Ma non chiamateli ecoterroristi
di Tonia Ferraro
Il Vesuvio brucia da giorni. Questo gigante, simbolo identitario di Napoli, con gli anni, dopo l’ultima eruzione del 1944, era diventato un’isola di biodiversità, che ospitava circa 610 specie vegetali e una consistente presenza faunistica tra mammiferi, uccelli, vertebrati e invertebrati.
Il vulcano inoltre è fortemente antropizzato: si conta che circa 600mila persone vivano alle sue pendici. A scopo preventivo sono stati evacuati abitazioni e locali.
Sono scesi in campo Vigili del Fuoco, Protezione Civile, Carabinieri Forestali, e gruppi dell’antincendio boschivo della SMA Campania (Servizio Manutenzione Anticendio).
Tanti i volontari che si stanno prestando per cercare di arginare il dilagare delle fiamme. Certo, questi eroi appassionati non hanno una specifica preparazione e solo mezzi di fortuna, ma rischiando la propria pelle se non altro costituiscono un presidio che funge da deterrente alle azioni degli incendiari.

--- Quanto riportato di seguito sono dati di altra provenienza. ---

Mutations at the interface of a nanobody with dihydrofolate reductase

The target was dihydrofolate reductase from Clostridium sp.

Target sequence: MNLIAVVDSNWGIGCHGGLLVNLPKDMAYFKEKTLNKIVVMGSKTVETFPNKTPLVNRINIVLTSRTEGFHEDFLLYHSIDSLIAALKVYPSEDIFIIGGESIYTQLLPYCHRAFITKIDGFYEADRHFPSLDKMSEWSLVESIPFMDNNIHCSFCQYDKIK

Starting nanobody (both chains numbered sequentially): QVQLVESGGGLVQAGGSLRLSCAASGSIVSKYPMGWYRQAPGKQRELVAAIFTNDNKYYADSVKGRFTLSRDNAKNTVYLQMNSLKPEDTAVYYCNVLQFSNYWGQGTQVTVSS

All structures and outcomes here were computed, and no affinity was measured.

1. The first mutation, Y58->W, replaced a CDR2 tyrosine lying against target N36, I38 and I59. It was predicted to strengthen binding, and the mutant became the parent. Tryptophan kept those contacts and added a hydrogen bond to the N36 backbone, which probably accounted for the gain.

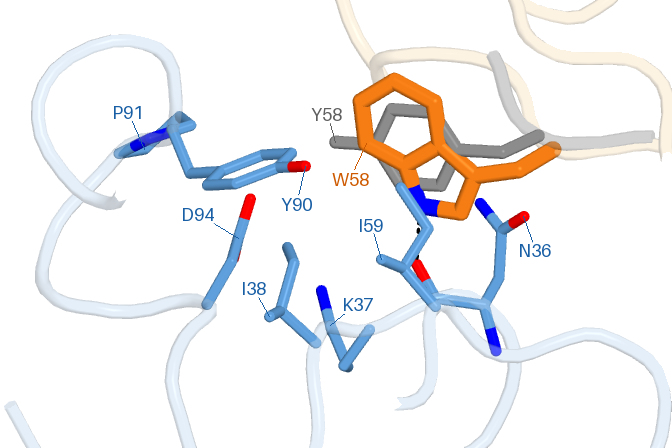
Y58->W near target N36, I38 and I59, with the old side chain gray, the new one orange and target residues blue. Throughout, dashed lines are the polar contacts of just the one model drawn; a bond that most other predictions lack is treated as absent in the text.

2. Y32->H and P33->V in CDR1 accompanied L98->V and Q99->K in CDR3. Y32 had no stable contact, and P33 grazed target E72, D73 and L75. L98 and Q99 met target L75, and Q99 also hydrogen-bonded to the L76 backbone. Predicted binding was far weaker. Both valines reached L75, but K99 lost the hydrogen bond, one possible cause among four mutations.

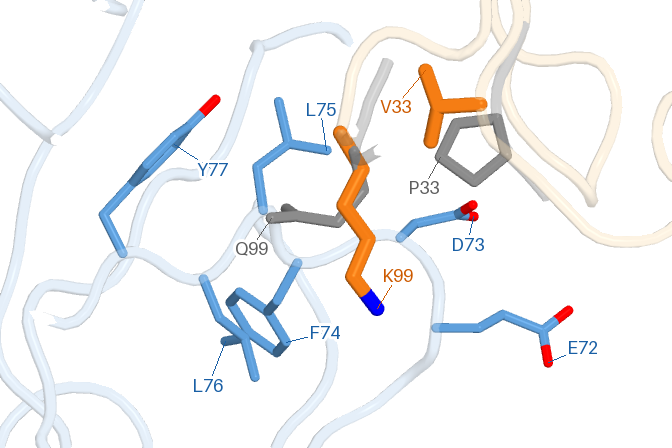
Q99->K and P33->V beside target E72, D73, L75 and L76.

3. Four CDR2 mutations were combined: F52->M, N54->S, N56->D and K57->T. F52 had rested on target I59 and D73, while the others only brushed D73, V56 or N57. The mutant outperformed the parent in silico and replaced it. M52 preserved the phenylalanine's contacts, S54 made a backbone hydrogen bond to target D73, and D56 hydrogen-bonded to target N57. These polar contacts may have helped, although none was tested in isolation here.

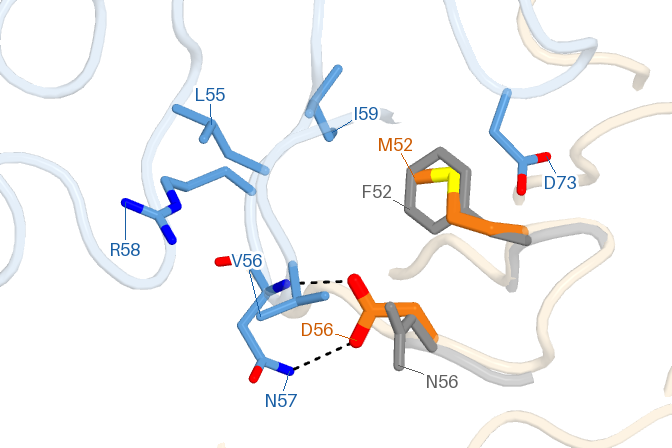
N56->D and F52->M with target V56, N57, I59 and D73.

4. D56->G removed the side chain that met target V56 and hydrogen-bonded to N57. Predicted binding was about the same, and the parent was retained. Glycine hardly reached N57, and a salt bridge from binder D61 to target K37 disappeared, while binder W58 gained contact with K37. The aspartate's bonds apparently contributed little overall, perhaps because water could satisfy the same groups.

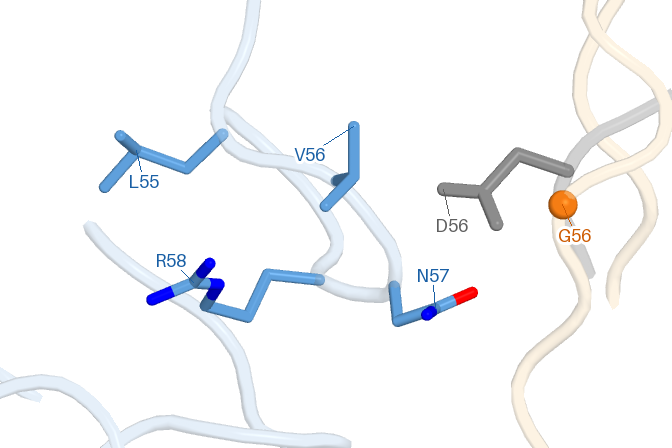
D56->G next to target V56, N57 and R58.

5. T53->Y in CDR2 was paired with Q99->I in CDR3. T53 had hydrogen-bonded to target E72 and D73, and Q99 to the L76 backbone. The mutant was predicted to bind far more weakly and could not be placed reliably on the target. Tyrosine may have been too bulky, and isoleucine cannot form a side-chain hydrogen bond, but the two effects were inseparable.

La memoria collettiva si è risvegliata: l’odore, la caligine, il pennacchio che svetta sul Vesuvio riportano ad uno scenario da tregenda, ai tempi in cui lo sterminator eruttava.
I rombi dei velivoli antincendioche 4incessantemente sorvolanoil cielo per gettare acqua sui focolai ricordano quelli dei bombardieri della IIGuerramondiale.
Al momento tutti gli sforzi non sono stati in grado di contrastare quella che si sta rivelando una vera e propria strategia di criminali: originariamente le fiamme erano state appiccate a Ercolano e a Ottaviano, ma in modo da impegnare le forze antincendio in più punti, rendendo così poco efficaci le loro azioni.
Queste atti scellerati sono stati favoriti inoltre dalla prolungata mancanza di pioggia, dalle elevate temperature e dal vento. Pare quasi che il fuoco cammini sottoterra, si nasconda sotto la pietra lavica per poi divampare in altri punti.
Si parla di ecoterrorismo, di crimine ambientale, di piromani, ma sono solo maniaci – e anche poco intelligenti – gestiti dalla malavita. Non c’è alcuna aura romantica né sorta di giustificazioni psicologiche.
Se ci fossero leggi più severe per punire questi criminali, magari, come dice l’Unione Europea, i responsabili di un danno ambientale avrebbero l’obbligo di ripristinare con i propri soldi e il proprio lavoro le condizioni precedenti all’evento criminale da essi perpetrato. Ma invece …
Per adesso non resta che esporre che esporre un drappo nero ai balconi, come chiedono i cittadini di San Vito, già assediati dai roghi tossici di Cava Sari, mai bonificata. Una discarica di scarti industriali in pieno Parco Nazionale del Vesuvio!
«Un segno di lutto per una zona di immenso valore per tutti e di cui nessuno si cura».